Exercise instructions:
State the number of lines in the following data that include the word "What", with no other text.
= = = = =
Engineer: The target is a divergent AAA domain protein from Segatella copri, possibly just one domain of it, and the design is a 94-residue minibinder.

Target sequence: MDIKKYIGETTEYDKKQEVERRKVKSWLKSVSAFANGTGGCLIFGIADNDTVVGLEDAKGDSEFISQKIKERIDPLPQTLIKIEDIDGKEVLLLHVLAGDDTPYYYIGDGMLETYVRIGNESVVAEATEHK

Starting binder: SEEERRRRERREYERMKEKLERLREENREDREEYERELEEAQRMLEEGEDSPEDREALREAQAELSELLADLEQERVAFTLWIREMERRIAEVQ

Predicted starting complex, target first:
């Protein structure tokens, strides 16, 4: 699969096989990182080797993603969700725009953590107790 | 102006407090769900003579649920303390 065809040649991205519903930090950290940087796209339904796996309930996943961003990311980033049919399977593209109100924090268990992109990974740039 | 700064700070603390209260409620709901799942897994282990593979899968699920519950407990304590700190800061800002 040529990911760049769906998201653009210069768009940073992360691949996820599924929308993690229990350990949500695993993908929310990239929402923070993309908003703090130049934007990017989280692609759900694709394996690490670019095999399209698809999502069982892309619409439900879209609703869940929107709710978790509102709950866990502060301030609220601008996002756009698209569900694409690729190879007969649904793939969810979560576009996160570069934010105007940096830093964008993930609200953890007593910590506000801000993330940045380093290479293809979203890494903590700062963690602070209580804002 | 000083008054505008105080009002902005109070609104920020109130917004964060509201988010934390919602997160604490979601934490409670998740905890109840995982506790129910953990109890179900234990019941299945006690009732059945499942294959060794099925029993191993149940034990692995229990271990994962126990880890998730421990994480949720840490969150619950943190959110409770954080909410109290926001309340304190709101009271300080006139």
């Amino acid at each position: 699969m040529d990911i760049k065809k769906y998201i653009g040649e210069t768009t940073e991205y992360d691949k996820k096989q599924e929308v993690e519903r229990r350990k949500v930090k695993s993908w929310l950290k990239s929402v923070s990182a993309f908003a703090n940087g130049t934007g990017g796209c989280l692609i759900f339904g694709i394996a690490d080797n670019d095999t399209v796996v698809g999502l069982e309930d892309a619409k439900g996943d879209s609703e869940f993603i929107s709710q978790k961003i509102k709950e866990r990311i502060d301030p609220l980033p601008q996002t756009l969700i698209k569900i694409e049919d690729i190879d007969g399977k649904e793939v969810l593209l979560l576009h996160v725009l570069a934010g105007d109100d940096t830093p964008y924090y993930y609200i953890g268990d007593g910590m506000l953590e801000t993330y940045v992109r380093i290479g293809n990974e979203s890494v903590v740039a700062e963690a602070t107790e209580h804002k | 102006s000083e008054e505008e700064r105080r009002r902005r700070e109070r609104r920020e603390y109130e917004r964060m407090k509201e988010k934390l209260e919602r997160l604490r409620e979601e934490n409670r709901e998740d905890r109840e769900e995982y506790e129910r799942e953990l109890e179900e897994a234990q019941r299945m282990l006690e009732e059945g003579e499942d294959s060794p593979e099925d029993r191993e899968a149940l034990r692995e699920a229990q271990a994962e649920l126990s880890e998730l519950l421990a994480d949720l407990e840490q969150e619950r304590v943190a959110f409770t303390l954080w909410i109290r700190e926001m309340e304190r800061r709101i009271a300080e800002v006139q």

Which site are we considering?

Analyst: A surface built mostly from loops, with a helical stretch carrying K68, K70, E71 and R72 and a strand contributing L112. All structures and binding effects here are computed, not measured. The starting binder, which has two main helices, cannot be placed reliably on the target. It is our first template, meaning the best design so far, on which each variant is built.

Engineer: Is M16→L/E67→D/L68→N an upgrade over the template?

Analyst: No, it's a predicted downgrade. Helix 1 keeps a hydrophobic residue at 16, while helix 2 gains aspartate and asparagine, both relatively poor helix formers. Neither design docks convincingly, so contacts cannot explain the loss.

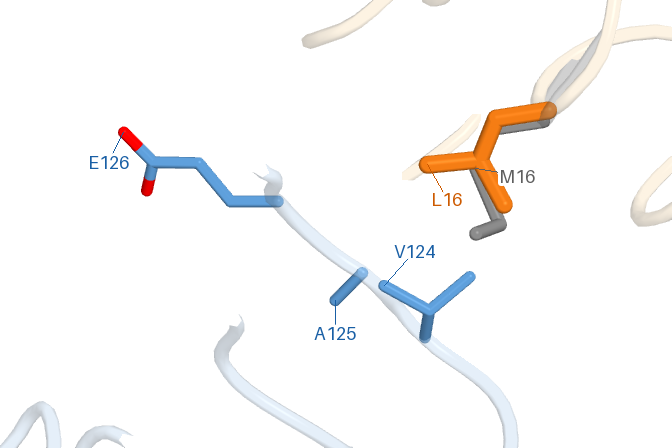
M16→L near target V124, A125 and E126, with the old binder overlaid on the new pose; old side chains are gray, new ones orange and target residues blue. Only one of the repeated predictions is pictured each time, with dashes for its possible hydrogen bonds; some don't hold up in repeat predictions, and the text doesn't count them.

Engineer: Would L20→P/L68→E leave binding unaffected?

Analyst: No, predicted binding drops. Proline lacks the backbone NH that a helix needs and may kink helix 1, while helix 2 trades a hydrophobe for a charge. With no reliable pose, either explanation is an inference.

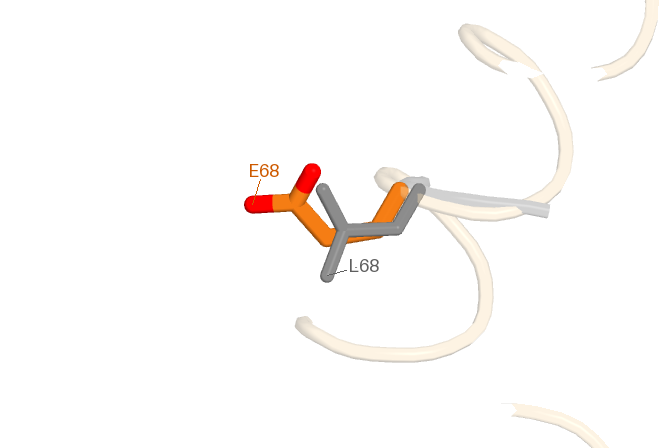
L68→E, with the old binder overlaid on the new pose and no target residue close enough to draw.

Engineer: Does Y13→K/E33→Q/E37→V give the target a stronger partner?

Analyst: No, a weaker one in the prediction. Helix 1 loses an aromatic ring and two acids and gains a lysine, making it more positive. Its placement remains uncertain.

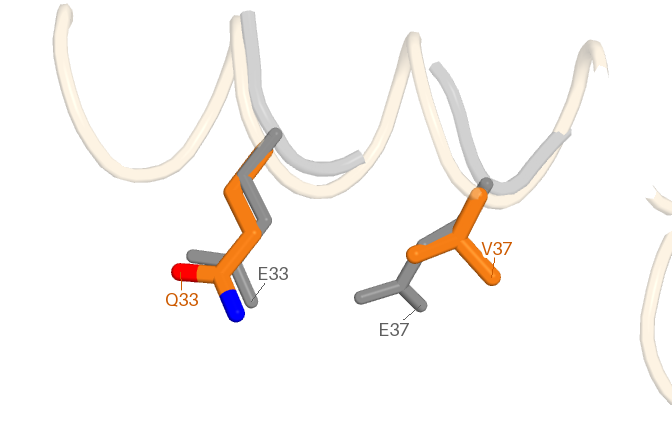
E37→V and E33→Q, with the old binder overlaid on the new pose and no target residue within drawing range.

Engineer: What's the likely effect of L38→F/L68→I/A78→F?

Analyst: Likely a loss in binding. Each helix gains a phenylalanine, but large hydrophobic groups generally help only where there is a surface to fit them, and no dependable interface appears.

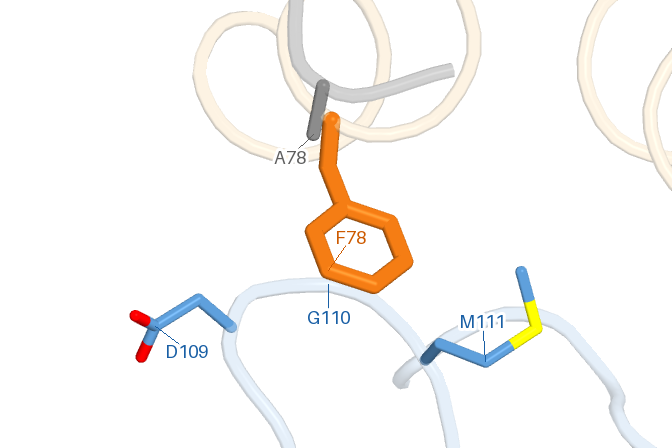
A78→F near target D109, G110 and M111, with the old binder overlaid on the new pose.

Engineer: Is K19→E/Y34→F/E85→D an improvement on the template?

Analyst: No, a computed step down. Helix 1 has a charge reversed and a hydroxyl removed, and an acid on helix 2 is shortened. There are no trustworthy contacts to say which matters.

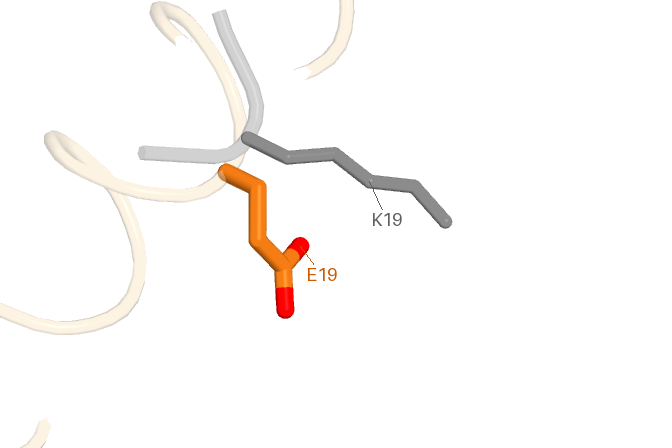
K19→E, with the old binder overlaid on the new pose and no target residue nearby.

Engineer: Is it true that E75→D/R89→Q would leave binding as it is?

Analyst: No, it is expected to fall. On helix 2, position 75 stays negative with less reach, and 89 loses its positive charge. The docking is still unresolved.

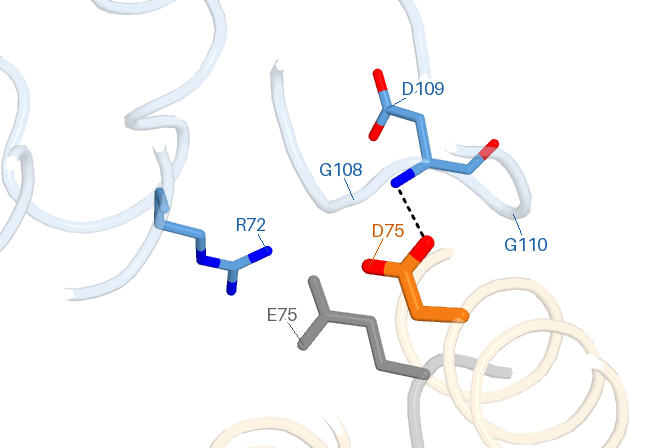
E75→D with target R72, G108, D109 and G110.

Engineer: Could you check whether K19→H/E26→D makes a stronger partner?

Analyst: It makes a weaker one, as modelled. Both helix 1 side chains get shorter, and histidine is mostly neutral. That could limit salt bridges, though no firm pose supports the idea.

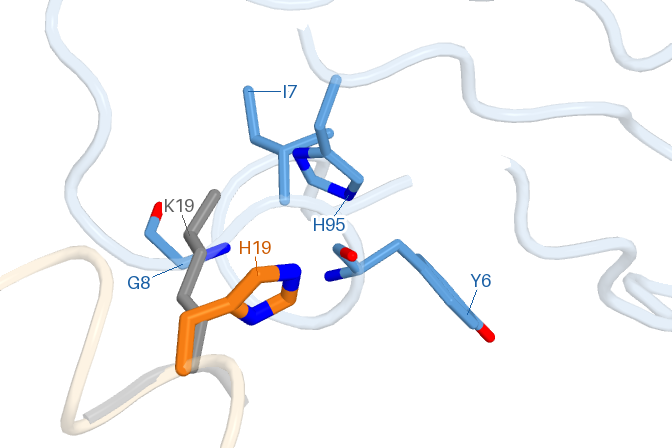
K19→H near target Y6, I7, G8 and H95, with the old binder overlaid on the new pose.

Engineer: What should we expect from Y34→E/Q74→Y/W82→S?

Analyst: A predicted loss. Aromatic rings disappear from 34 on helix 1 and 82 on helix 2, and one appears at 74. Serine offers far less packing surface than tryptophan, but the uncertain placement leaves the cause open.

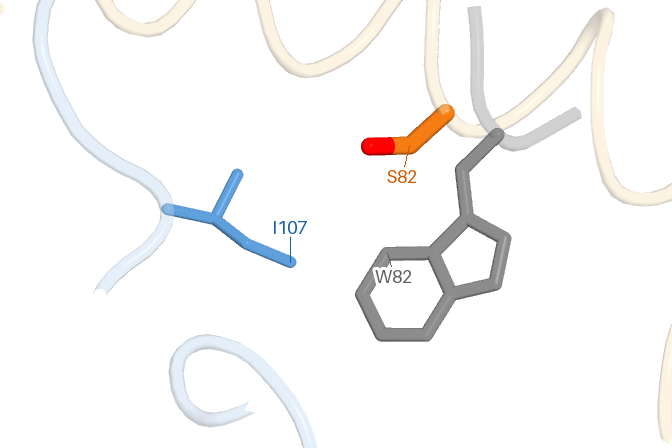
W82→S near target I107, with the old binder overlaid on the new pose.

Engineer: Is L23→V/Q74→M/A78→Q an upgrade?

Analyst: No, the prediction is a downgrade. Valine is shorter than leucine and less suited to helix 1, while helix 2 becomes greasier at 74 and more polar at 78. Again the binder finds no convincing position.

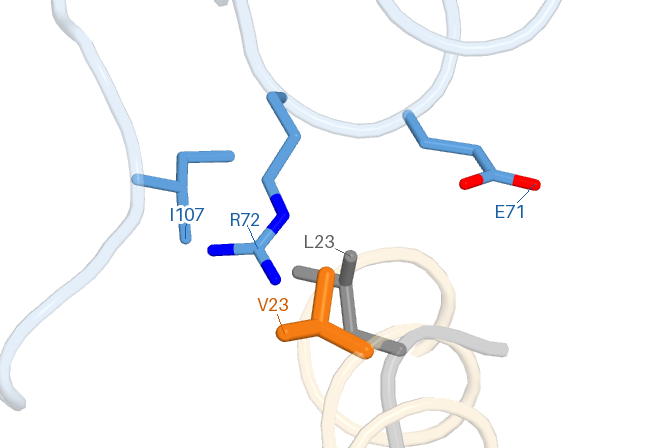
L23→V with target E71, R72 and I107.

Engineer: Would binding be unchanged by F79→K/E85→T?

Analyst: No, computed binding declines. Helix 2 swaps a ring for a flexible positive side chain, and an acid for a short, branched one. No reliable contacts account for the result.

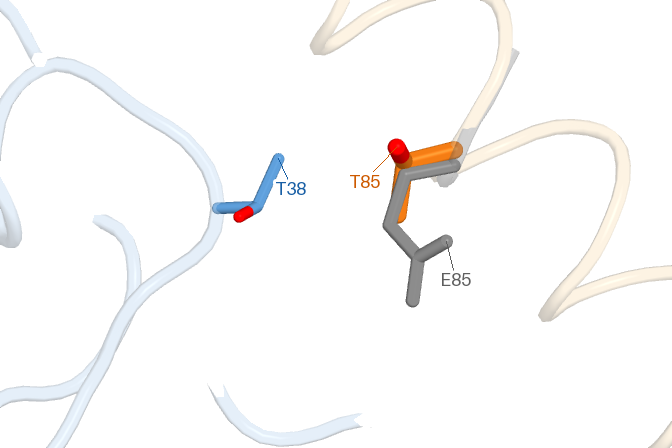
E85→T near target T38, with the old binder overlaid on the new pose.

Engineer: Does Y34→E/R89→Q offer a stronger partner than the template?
= = = = =
Exercise result:
2